The steady state solid concentration of cobalt hydroxides formed is 80 g / l at a mean residence time of 4 h.  

The electrolysis conditions are chosen so that a current of 12 A ent speaking 500 A / m² flows, whereby 21 g Cobalthydroxid of the form Co (OH) ₂ in each Hour are formed, which are discharged in 0.26 1 suspension from the circulation and separated by filtration. After washing with water becomes one recovered clean cobalt hydroxide. The formed hydrogen guest from the Katholyt reservoir from.

pH anolyte: 10.5-11.5
Membrane: Neosepta® AMH

Composition of the final product Cobalt hydroxide, mixture of Co (OH) ₂ with CoOOH in the ratio 80/20 after analysis

Bulk density: 1.6 g / cm³
Cobalt content: 63.5%
Color: dark brown

Example 2 Production of nickel hydroxide

In an electrolysis cell, in a similar way as a stack of electrodes and membranes with the electrode spaces sandwiched between them, becomes nickel dissolved electrochemically in the presence of ammonia and the formed Ammine complex decomposed to nickel hydroxide.

electrolyte composition anolyte: 16.5 mmol / l NiSO₄ 220 ml NH₃ (25%) / l 2 mol / l NaCl catholyte: 1 mol / l NaOH   Anode: Reinstnickel Cathode: platinized titanium Temperature: Electrolysis 40 ° C Decomposition of the complex 70 ° C Current density: 1000 A / m² Distance between electrodes / membrane: 2 mm overflow rate: <10 cm / s pH Anolyte: 10.5-11.5 Membrane: Neosepta® AMH

The decomposition of the ammine complex formed in the electrolysis is carried out by Temperature increase of the electrolyte in a reactor to nickel hydroxide.
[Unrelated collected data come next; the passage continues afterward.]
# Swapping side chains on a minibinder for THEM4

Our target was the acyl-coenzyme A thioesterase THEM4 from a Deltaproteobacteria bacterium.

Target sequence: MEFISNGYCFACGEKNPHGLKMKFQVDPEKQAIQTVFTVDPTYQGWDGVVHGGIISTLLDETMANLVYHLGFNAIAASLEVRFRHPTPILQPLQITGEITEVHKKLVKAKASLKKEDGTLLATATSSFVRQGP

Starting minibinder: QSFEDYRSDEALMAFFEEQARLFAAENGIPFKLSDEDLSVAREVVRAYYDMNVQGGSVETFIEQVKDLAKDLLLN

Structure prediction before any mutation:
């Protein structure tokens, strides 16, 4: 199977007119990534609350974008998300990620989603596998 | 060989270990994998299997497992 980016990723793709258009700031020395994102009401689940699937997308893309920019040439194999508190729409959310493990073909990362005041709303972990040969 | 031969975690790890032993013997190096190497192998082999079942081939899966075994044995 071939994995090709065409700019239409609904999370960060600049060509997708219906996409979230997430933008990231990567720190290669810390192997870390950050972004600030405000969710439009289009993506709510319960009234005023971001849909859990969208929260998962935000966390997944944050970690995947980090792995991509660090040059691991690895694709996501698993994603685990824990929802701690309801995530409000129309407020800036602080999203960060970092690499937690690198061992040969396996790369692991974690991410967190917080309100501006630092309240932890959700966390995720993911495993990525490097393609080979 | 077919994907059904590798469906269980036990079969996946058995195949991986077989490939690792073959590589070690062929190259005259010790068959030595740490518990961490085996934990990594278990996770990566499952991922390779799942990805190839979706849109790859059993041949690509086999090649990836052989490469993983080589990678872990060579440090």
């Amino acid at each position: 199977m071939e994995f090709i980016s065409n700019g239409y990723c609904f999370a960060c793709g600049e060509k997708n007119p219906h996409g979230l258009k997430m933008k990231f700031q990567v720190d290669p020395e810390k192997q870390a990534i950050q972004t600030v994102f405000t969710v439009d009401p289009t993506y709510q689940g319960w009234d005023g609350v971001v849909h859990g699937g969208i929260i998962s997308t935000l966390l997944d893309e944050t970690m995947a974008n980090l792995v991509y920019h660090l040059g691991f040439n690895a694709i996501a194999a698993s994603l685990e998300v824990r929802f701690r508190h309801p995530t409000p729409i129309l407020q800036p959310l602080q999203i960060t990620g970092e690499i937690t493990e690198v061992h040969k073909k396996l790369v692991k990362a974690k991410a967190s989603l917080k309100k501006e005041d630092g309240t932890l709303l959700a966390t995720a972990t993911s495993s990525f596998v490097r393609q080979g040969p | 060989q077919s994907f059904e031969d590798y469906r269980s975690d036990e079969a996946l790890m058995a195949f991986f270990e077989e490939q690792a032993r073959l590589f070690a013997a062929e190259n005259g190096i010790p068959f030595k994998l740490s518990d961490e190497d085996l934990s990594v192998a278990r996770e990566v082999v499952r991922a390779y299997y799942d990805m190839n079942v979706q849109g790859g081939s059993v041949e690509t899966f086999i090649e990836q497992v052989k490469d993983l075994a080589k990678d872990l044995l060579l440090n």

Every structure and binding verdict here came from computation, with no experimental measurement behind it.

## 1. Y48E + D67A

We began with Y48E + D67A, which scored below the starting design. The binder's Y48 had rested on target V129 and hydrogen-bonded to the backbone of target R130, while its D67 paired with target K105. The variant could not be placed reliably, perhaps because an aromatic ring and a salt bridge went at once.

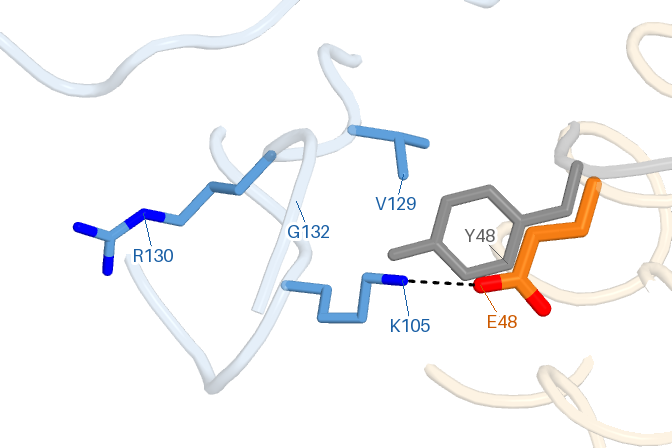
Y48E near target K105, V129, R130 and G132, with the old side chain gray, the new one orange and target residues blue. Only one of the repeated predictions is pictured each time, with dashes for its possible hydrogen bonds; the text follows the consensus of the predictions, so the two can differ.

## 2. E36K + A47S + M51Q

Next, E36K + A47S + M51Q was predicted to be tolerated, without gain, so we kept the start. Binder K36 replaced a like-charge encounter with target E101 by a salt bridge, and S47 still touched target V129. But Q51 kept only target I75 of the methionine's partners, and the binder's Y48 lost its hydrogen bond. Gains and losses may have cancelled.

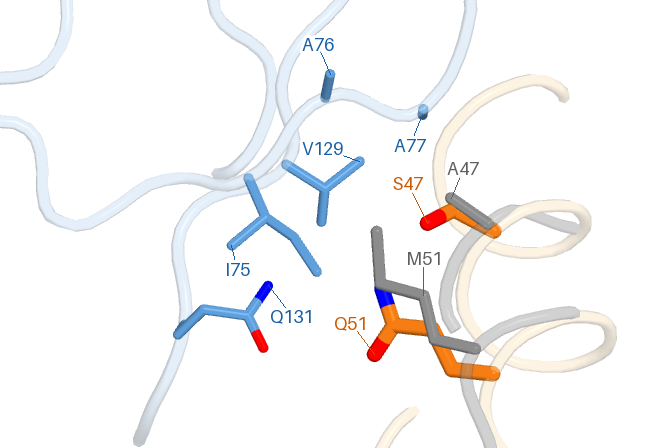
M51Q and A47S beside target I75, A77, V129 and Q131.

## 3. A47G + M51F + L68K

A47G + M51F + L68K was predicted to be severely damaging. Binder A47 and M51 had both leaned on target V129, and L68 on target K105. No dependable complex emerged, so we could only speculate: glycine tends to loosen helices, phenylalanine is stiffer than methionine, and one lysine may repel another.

• a) Preparation of a compact, spherical nickel hydroxide
  The amine complex is decomposed in a stirred reactor, whereby the decomposition product agglomerates into compact, spherical particles. The agglomerated material is separated continuously via an overflow as a suspen sion from the circulation of the anolyte. Nickel hydroxide from overflow:
  Bulk density: 1.35 g / cm³
  average particle size: 10 μm
• b) When submitting substrates such as fibers made of nickel or a ball shaped ion exchange resin having the average particle size of 200 microns deposits a uniform layer of nickel in the decomposition reactor hydroxide on the substrate.

Claims (9)

1. A process for the production of metal hydroxides and / or metal oxide hydroxides from corresponding metal ions and hydroxide ions, wherein the metal ions are formed in a membrane electrochemical process by anodic dissolution of corresponding metals in the anode space and the hydroxide ions by cathodic reduction of water in the limited by an anion exchange membrane cathode space and the Hydroxide ions are transferred under the driving force of an electric field through the anion exchange membrane in the anode compartment, characterized in that the dissolution of the metals in the presence of a complexing agent is carried out at a pH <7. 2. The method according to claim 1, characterized in that as a complex Former ammonia and / or organic mono- and / or diamines with a Chain length of 1 to 6 carbon atoms are used. 3. The method according to any one of claims 1 or 2, characterized in that one or more of the group Co, Ni, Cu, Fe, In, Mn, Sn, Zn, Zr, Ti, Al, Cd and U are used. 4. The method according to claim 3, characterized in that the metal Co and / or Ni is used. 5. The method according to one or more of claims 1 to 4, characterized in that an aqueous alkali metal hydroxide solution is used as the catholyte. 6. The method according to one or more of claims 1 to 5, characterized characterized in that presented in the anolyte chloride and / or sulfate ions become. 7. The method according to one or more of claims 1 to 6, characterized characterized in that as an anion exchange membrane based on such of polyethylene, polypropylene, polyether ketone, polysulfone, poly phenyloxide and / or sulfide is used.   8. The method according to one or more of claims 1 to 7, characterized characterized in that in the anion exchange membrane exchange groups from alkylated polyvinylimidazole, polyvinylpyridine and / or alkylated 1,4-diazabicyclo [2.2.2] octane can be used. 9. The method according to one or more of claims 1 to 8, characterized characterized in that the formed metal hydroxide and / or metal oxide hydroxide is separated from the anolyte and the complexing agent in the Anode space is returned.